On Tuesday (21 June), RBA governor Philip Lowe reported that so far, the 25 and 50-bp hikes over May and June have not affected most people’s mortgage payments to a great extent, as many borrowers have built up large cash buffers.

Households currently hold around $200 billion in extra savings in offset and deposit accounts, with the median borrower having a buffer of one year’s worth of mortgage repayments. Some have managed to build up buffers as long as two years’ worth.

However, APRA has recently told banks that they will need to include buy now, pay later and higher education debts when reporting debt-to-income ratios from September.

The regulator’s chair Wayne Byres told lenders it would be important to actively manage risk within their loan portfolios, in the current rising rate environment.

The council of regulators also discussed how banks have passed on RBA cash rate increases to their customers.

“Participants noted that, given the cash rate remains at a low level, there has been much less pass-through to deposit interest rates than to lending interest rates so far,” the statement said.

“It has agreed to continue to monitor pass-through closely.”

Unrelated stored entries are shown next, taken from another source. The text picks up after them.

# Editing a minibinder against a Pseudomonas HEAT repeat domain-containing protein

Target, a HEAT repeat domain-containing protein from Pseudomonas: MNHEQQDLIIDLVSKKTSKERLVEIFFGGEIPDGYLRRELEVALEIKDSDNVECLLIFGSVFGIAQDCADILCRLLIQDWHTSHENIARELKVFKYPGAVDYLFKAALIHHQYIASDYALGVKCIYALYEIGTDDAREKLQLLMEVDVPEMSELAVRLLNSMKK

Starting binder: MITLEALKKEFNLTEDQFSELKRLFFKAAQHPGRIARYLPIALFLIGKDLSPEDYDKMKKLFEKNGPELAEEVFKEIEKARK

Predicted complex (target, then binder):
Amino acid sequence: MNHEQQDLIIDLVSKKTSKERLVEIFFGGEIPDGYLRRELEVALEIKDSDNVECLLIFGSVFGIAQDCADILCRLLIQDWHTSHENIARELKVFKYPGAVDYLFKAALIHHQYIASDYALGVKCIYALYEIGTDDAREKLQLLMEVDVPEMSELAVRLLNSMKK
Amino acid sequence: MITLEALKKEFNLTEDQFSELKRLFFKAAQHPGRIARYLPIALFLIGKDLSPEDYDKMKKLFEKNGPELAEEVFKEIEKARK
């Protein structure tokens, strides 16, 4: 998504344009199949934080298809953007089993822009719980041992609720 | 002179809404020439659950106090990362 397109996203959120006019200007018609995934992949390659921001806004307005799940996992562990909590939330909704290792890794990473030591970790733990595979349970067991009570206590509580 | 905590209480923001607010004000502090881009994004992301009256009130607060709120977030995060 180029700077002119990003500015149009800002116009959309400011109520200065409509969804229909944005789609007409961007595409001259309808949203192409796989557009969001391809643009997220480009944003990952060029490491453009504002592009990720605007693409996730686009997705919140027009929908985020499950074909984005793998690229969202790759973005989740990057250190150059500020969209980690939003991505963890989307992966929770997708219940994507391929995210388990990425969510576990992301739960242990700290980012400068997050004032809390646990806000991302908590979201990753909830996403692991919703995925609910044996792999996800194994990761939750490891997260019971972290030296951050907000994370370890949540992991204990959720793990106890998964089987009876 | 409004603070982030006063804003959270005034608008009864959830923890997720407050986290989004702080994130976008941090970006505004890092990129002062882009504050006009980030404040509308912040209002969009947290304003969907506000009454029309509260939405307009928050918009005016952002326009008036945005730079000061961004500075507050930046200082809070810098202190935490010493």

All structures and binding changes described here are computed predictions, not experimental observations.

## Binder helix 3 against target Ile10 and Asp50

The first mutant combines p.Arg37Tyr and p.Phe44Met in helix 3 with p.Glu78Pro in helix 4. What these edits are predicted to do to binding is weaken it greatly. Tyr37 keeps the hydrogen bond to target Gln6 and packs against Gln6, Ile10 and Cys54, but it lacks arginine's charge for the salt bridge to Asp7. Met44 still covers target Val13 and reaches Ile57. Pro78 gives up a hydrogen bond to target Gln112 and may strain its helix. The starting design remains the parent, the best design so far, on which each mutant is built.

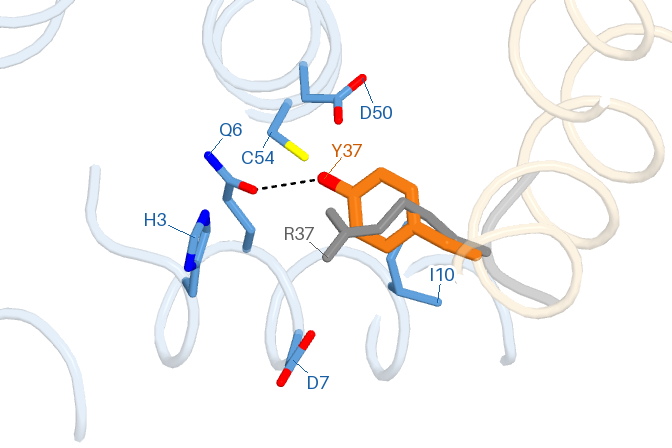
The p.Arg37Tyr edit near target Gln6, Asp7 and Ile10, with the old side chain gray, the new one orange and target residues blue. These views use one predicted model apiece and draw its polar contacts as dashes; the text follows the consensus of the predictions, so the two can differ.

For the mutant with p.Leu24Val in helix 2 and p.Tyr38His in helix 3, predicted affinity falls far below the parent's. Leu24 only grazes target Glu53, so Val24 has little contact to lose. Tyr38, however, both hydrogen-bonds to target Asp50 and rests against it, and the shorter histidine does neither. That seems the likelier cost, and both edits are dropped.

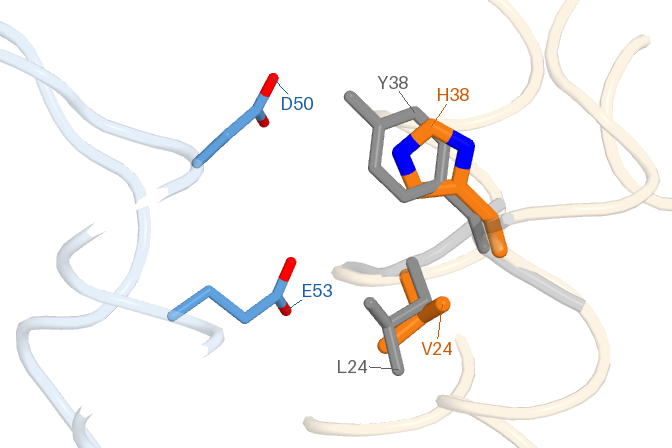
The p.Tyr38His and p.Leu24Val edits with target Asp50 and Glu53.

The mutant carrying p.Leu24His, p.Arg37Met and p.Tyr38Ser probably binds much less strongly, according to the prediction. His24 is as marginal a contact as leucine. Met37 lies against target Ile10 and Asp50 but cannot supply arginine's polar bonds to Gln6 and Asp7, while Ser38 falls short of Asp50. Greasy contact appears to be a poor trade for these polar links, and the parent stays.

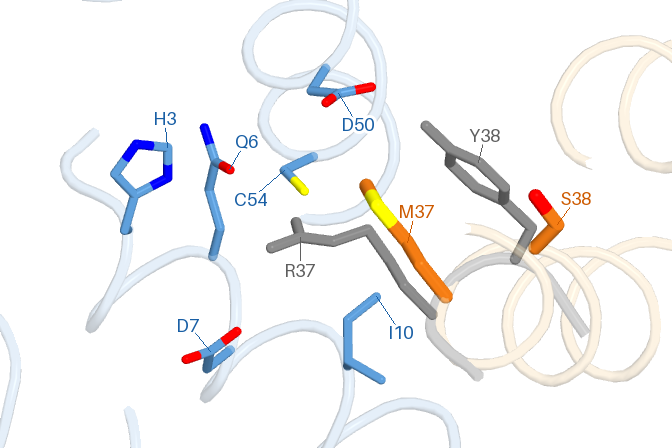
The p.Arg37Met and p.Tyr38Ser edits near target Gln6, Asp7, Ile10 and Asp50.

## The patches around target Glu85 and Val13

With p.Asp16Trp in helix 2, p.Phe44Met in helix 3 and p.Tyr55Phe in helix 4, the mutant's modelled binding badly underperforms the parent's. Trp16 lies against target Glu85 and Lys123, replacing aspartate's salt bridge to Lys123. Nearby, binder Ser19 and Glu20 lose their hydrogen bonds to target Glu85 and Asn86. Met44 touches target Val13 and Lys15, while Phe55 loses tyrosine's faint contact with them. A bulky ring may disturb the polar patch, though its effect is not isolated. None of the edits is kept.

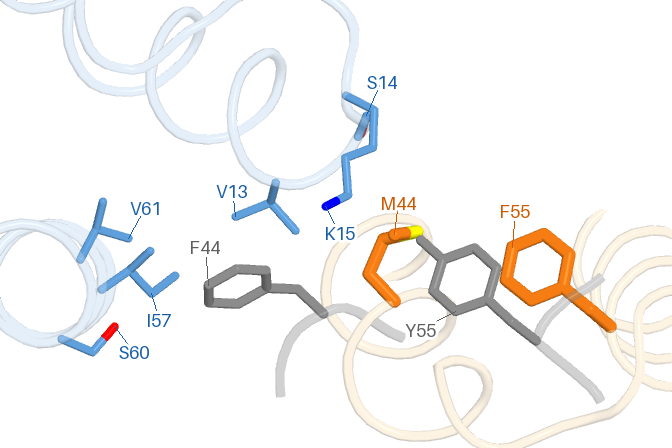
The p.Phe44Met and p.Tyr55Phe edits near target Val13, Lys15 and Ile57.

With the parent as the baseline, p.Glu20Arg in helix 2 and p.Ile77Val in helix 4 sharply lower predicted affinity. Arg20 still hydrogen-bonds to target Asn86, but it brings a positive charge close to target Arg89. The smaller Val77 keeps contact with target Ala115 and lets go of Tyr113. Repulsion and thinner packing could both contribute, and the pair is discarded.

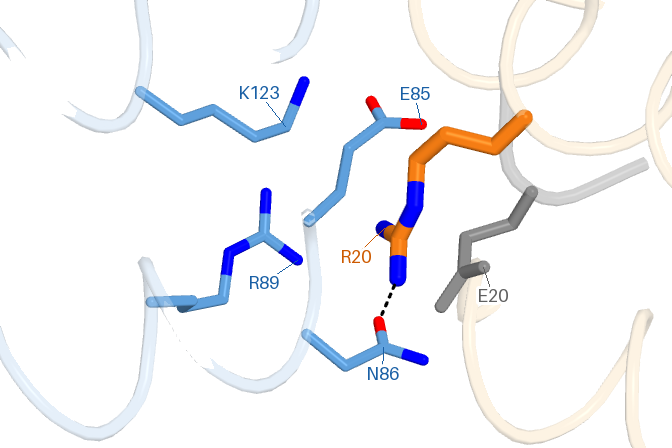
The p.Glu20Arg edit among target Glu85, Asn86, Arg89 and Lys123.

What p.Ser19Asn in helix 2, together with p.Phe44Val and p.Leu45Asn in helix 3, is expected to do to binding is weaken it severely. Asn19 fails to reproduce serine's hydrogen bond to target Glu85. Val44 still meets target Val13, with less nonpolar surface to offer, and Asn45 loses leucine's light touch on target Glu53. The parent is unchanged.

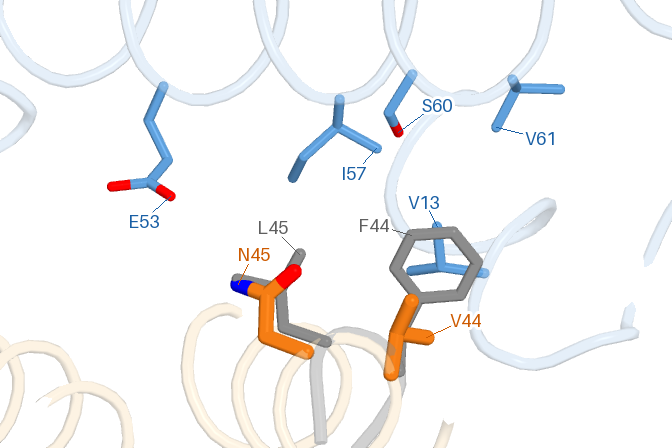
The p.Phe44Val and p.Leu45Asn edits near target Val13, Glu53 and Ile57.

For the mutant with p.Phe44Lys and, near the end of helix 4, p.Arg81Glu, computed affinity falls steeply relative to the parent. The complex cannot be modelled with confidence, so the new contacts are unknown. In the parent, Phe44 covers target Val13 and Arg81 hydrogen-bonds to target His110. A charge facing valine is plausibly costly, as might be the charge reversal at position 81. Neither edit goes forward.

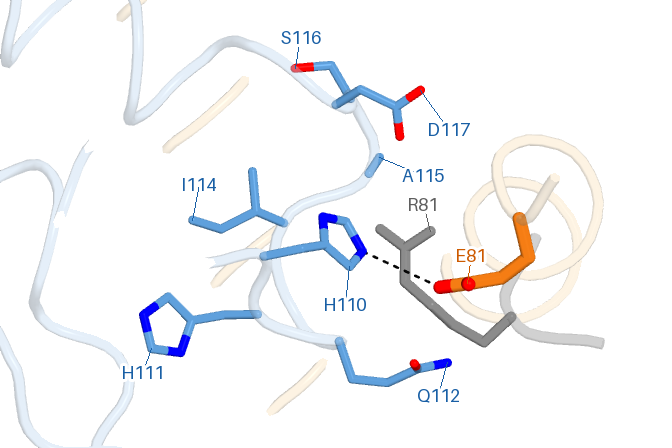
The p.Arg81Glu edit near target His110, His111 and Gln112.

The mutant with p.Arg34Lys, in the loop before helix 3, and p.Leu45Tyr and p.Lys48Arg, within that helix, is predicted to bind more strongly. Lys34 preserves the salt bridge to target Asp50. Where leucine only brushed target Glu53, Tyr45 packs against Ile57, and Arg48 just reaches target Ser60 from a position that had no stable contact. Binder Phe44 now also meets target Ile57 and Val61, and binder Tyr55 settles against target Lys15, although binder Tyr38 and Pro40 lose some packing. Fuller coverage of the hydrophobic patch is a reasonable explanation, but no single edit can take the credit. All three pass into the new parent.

Debanking and crypto assets were the main issues at the meeting of regulators however.

As requested by the former government, agencies in the council have been preparing advice on the causes of withdrawal or refusal of banking services for certain sectors.

A working group has been examining the issue of debanking, consulting with industry and considering possible policy options.

At the council meeting, regulators spoke about how they might deal with banks’ risk aversion for certain sectors and ways to improve transparency around banking decision processes.

They are expected to deliver advice to the government in August.

AFCA had also been brought into the circle to present its activities and trends in financial complaints.

The complaints authority reported higher investment in internal dispute resolution, particularly among some of the large financial institutions.

There had also been a spike in complaints around crypto-asset scams and other investment scams.

On Thursday (23 June), the RBA confirmed that it had promoted head of economic analysis Bradley Jones to assistant governor (financial system), overseeing payments system and regulation.

Mr Jones had replaced Michele Bullock in the role, after she became the first female deputy governor in the RBA’s 62-year history.